Dans le nord de la Birmanie, les combats entre l’armée gouvernementale et la minorité kachin ont redoublé d’intensité depuis Noël. L’armée a même procédé à des frappes aériennes sur les positions ennemies. Des frappes qui ont déclenché une vague de condamnations de la part de la communauté internationale, Nations unies et Etats-Unis en tête. A l’intérieur du pays, beaucoup souhaiteraient qu’Aung San Suu Kyi use de son autorité morale pour aider à trouver une solution négociée. Pourtant, selon le Straits Times de Singapour, la Dame de Rangoon a déclaré le 6 janvier refuser d’intervenir sans le feu vert du gouvernement.
Son silence à propos de l’éruption de violences entre bouddhistes et musulmans dans l’Etat Rakhine, dans l’ouest de la Birmanie, lui avait déjà valu d’essuyer de vives critiques. Aujourd’hui, même l’Irrawaddy, publication historiquement proche de celle qui incarna pendant plus de vingt ans l’opposition à la junte, ne mâche plus ses mots.

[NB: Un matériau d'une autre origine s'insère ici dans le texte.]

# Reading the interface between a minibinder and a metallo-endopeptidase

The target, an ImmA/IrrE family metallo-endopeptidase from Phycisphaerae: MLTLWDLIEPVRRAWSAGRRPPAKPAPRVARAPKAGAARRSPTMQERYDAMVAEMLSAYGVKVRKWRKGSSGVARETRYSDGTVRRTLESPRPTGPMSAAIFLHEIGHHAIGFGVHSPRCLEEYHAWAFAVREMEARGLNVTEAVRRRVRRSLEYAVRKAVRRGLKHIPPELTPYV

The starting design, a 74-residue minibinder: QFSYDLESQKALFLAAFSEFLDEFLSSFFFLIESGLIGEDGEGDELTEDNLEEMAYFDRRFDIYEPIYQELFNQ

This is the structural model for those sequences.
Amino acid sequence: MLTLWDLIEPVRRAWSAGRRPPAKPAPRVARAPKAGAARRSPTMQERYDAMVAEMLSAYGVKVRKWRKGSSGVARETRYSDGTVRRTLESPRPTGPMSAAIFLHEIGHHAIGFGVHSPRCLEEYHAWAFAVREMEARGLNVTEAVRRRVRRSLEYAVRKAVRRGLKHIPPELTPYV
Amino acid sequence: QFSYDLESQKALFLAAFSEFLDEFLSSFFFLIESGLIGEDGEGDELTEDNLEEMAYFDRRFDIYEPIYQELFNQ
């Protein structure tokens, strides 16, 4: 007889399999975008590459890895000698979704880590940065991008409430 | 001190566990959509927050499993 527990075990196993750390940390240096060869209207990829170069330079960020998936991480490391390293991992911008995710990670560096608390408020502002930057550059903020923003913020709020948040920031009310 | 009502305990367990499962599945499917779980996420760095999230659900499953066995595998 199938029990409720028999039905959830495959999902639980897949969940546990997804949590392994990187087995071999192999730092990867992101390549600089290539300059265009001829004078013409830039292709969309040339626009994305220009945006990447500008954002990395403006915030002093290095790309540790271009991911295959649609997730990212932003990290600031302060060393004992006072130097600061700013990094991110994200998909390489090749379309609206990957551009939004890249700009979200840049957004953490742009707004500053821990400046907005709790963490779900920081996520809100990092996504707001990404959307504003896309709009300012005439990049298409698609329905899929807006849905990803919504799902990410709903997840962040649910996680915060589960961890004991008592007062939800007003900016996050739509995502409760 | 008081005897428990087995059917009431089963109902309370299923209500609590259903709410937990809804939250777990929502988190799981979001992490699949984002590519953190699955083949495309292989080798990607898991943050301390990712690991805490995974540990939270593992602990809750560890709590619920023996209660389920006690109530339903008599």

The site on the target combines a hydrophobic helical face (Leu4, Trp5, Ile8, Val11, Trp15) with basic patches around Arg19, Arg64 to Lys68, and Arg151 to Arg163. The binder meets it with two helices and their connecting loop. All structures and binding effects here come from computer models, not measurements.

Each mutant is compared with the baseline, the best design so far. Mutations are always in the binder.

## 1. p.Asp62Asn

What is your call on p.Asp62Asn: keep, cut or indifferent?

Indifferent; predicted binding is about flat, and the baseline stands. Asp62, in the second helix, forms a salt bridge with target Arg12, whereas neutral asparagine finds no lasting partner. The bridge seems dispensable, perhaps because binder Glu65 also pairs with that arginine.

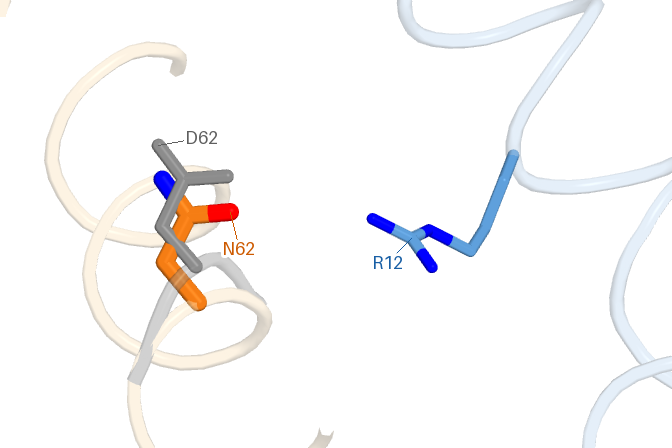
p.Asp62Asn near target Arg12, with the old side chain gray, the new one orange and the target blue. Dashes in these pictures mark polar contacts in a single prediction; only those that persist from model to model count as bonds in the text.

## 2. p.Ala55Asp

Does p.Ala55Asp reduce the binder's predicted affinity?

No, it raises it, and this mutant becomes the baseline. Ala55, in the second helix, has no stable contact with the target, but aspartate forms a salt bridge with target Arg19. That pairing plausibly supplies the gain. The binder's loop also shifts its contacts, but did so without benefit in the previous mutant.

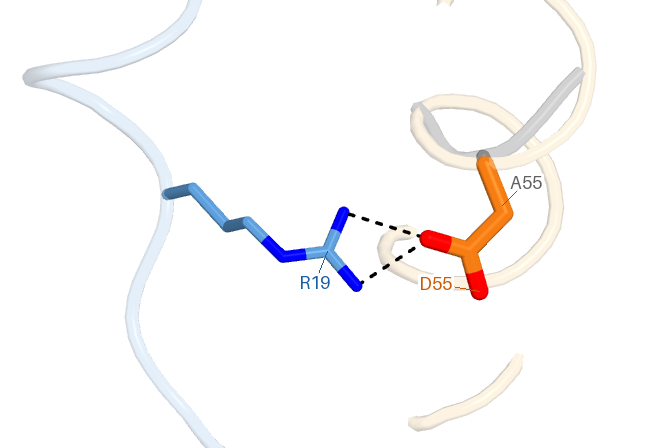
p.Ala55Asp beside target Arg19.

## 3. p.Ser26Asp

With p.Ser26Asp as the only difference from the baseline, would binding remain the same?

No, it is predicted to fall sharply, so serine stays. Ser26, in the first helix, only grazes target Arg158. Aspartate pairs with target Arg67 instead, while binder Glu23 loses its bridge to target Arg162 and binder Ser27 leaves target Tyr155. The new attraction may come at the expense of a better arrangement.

Tant sur la guerre en cours dans l’Etat Kachin que sur les milliers de boat people fuyant l’Etat Rakhine, dont beaucoup périssent en mer, «le Prix Nobel de la paix garde un silence inapproprié», écrit le webzine dans un éditorial. «Suu Kyi, qui aura 70 ans quand le pays se rendra aux urnes en 2015, est bien loin de la voix qui inspirait les masses opprimées du pays. Aujourd’hui, il semble qu’elle se contente d’attendre les instructions du gouvernement avant de prendre position sur l’absolue évidence : que le bain de sang doit cesser, sans quoi les blessures de la Birmanie ne cicatriseront jamais.»